Lá falei mais meia hora ao telefone com a amiga de sempre e fui trabalhar, sem ânimo. Iria acabar hoje, era o mais provável, mas era o melhor para mim. Ainda arranjei as unhas das mãos antes de meter no metro. Depilação feita, sentia-me segura e, sinceramente, o que me apetecia era que não houvesse grande conversa, nada de pesado, apenas amor. Físico, intenso, bom.

Percebi na ansiedade em que iria ficar até ligares, depois de deitares o filhote. Para te ter nesse dia, teria de ir ter contigo. Com um sms arranjei maneira de o fazer e lamentei ter-me esquecido do estojo de maquilhagem.

“Sou todo ouvidos”, disseste quando te sentaste no sofá, sem me beijar.

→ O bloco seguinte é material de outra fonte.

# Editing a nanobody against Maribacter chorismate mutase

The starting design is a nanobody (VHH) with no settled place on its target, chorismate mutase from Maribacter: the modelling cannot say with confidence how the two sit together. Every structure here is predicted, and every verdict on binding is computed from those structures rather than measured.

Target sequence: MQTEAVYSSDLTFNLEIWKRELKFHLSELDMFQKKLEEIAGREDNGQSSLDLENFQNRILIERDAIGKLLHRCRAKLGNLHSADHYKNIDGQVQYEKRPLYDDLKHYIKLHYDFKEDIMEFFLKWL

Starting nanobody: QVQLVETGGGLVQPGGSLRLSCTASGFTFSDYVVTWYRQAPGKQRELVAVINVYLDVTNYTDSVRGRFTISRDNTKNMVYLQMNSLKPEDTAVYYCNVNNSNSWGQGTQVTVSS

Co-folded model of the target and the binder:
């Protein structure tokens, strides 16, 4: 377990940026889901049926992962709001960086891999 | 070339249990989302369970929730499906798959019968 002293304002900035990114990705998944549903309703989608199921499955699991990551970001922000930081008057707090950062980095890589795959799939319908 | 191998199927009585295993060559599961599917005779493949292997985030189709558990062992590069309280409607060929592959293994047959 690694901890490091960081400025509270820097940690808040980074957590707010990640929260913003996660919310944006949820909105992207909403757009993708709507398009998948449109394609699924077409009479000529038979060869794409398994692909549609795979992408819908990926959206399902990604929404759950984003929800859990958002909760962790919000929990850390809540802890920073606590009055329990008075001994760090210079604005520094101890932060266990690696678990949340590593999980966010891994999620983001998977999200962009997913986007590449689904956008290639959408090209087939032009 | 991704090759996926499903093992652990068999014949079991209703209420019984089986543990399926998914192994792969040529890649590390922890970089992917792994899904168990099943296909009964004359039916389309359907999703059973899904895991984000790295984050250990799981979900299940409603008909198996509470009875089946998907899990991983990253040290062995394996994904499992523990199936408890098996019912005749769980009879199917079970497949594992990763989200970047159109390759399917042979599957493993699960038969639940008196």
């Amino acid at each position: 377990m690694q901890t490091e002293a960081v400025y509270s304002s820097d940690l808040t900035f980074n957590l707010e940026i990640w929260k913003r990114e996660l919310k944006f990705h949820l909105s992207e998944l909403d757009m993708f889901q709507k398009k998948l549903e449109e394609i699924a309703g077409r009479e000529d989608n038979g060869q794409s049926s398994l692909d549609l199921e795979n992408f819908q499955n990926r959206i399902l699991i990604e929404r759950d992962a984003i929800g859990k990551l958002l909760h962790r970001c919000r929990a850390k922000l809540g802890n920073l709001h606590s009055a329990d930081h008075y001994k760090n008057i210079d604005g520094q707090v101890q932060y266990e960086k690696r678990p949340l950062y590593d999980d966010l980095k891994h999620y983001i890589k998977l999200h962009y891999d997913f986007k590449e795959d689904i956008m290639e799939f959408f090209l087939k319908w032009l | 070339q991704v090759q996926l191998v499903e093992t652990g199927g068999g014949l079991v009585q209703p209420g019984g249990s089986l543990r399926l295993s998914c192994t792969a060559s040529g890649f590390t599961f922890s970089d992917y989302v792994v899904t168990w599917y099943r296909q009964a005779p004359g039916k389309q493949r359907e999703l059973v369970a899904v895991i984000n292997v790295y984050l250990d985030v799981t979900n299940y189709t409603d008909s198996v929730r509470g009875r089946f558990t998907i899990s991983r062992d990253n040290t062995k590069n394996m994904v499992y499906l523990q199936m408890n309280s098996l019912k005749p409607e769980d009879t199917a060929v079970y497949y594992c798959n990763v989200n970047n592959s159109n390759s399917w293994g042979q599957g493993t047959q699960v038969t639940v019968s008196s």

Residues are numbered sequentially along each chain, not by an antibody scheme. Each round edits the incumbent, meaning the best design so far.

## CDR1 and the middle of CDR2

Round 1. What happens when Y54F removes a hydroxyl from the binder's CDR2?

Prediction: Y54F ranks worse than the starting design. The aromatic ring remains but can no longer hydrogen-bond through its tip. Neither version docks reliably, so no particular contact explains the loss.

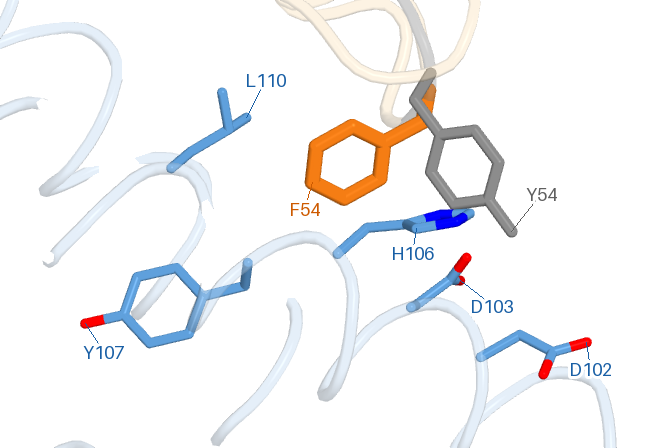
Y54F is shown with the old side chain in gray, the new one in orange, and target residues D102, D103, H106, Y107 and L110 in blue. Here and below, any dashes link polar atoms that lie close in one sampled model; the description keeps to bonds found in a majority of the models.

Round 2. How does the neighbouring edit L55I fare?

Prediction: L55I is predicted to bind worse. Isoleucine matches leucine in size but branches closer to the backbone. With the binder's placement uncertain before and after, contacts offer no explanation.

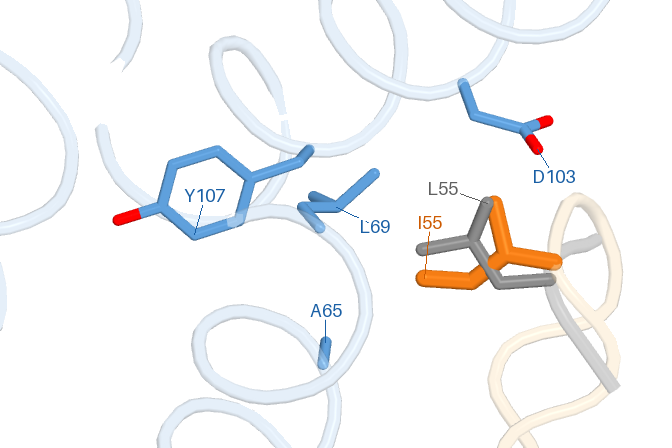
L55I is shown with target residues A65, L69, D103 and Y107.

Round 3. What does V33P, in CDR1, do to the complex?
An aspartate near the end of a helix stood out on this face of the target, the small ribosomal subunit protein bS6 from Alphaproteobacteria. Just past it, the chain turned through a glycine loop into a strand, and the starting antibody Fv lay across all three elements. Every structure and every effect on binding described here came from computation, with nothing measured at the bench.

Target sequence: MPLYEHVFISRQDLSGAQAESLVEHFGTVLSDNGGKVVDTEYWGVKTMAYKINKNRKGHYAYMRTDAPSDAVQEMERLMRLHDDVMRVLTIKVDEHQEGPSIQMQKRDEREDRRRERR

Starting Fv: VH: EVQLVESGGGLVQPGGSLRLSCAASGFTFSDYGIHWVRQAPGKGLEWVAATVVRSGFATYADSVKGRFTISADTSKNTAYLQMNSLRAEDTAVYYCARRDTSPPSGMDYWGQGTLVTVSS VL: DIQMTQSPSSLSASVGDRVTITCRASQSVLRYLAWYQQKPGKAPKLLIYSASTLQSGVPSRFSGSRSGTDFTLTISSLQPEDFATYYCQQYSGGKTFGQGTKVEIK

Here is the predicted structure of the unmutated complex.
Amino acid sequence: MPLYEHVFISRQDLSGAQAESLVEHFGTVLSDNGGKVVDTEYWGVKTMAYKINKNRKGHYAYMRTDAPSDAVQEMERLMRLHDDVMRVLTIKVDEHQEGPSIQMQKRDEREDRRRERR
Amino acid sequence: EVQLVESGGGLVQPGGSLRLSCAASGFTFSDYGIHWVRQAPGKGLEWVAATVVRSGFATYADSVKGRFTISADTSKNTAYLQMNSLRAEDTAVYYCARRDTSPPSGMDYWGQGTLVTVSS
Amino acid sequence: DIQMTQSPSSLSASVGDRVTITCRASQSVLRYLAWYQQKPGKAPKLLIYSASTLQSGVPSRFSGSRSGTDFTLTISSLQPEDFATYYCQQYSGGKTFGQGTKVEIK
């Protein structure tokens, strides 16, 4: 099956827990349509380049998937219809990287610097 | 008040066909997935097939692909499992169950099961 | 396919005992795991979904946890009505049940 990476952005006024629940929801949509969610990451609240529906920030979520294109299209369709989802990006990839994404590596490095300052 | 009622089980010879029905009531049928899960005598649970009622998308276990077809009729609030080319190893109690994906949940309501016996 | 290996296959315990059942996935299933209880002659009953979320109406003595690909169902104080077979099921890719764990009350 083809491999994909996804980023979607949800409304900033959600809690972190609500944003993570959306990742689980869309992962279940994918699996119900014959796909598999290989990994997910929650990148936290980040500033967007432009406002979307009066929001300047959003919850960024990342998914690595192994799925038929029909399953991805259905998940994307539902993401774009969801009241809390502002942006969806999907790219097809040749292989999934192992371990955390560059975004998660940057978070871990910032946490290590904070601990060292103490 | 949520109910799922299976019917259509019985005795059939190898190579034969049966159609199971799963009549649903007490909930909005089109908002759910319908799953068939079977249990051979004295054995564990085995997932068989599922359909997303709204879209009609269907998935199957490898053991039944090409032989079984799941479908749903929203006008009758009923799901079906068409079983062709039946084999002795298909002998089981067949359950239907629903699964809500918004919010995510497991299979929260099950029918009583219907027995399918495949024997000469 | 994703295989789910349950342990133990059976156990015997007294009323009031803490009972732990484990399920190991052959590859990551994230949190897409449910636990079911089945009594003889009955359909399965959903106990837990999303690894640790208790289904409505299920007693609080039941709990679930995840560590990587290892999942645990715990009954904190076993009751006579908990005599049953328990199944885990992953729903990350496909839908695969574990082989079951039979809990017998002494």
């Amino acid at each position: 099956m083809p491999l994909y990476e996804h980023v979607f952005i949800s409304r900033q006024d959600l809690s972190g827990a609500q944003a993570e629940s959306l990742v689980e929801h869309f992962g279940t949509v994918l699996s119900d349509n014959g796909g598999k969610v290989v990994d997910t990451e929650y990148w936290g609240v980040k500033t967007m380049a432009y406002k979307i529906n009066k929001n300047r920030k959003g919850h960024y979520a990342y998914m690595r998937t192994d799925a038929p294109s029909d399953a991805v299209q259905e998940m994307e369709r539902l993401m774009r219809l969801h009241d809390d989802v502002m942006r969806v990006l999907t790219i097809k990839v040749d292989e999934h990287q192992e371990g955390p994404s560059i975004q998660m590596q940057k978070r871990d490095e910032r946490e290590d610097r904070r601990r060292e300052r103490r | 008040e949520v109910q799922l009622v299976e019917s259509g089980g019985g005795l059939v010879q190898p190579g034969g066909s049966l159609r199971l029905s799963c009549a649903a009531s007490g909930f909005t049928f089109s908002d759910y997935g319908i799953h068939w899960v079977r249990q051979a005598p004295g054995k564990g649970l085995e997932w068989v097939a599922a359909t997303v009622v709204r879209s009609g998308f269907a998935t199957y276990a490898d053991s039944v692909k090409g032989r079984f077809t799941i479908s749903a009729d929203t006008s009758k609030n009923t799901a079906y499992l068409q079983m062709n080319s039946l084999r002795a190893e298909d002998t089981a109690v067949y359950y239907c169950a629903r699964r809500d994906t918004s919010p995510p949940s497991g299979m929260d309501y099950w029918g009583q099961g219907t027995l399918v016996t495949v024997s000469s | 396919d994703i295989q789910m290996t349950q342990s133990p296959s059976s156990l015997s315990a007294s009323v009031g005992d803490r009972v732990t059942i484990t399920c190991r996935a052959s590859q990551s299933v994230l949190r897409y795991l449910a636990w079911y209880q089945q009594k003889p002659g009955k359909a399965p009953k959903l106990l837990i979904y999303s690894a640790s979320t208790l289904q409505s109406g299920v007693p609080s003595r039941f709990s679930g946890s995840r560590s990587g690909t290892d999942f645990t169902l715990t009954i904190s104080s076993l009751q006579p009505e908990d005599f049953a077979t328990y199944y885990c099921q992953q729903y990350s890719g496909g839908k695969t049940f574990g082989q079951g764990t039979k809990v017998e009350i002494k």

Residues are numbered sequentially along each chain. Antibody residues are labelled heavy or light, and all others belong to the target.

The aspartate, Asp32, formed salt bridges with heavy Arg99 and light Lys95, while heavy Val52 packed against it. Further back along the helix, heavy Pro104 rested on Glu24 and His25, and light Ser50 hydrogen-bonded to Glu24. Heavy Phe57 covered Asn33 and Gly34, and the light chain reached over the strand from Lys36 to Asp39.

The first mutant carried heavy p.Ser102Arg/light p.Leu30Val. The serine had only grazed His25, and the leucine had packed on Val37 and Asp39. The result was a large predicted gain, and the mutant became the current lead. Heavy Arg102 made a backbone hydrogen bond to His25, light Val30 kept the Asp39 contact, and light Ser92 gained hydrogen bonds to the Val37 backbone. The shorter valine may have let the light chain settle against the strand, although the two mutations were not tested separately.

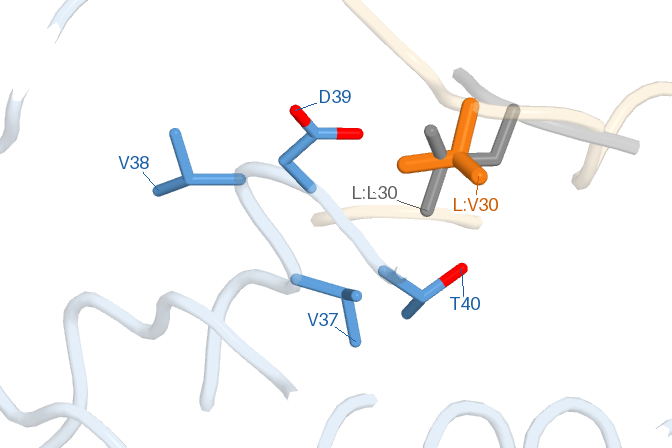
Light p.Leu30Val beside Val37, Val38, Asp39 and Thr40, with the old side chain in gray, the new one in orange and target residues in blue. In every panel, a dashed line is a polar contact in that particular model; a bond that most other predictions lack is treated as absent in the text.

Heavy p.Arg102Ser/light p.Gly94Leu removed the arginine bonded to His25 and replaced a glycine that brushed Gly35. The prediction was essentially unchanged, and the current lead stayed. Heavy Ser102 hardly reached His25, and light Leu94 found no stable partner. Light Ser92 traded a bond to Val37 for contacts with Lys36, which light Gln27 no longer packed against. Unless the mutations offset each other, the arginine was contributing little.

Falei devagar, que não queria uma conversa pesada, não queria entrar na tua vida como antes, que precisava também do meu espaço. Queria apenas ir sabendo de ti, que me contasses da casa nova, que não me despachasses ao telefone. Ao me afastares assim, davas espaço ao outro”. Ouviste em silêncio. Depois, sem pestanejar, disseste que assim não dava, que o que tinhas para oferecer era muito pouco, que estavas numa fase egoísta e egocêntrica e não tinhas tempo para mim. Que eu precisava de alguém que estivesse lá para mim e não eras tu esse alguém. Eu que fosse para os braços do tal outro, o que me dá conforto. Sem pestanejar.

Disse que não era assim, só queria sentir-me ligada a ti, para isso não era preciso ver-te, era apenas preciso que algum mimo, alguma atenção e até queria saber como é a tua casa. Foste buscar uma planta, explicaste onde era o quarto e a sala mas mantiveste o teu ponto de vista. Recusaste os meus abraços e, por mais do que uma vez, deste-me a atender que querias que fosse embora. Ponto, final, parágrafo.

Foi aí que percebi que não conseguia sair dali. Não me consegui levantar do sofá e nunca mais te ver. Não consegui. Perguntei o que tinha sido aquela conversa na outra noite, repeti que se duas pessoas se querem é uma estupidez não darem uma hipótese a esse amor, e a vida não faz sentido sem ele. Quase, quase chorei. Perguntei-te se não gostavas de mim, não conseguiste dizer isso, mas disseste algo que queria dizer o mesmo. Não me lembro da frase.

Não acreditei. Não sabia onde pôr as mãos, o corpo, não sabia o que fazer. Fiquei sem argumentos, levantei-me e voltei a tentar abraçar-te. Quiseste rejeitar-me mas não conseguiste. Já de pé, abraçada a ti, disse-te que tinha uma langerie da cor da tua camisola. “Não me faças isso”, respondeste.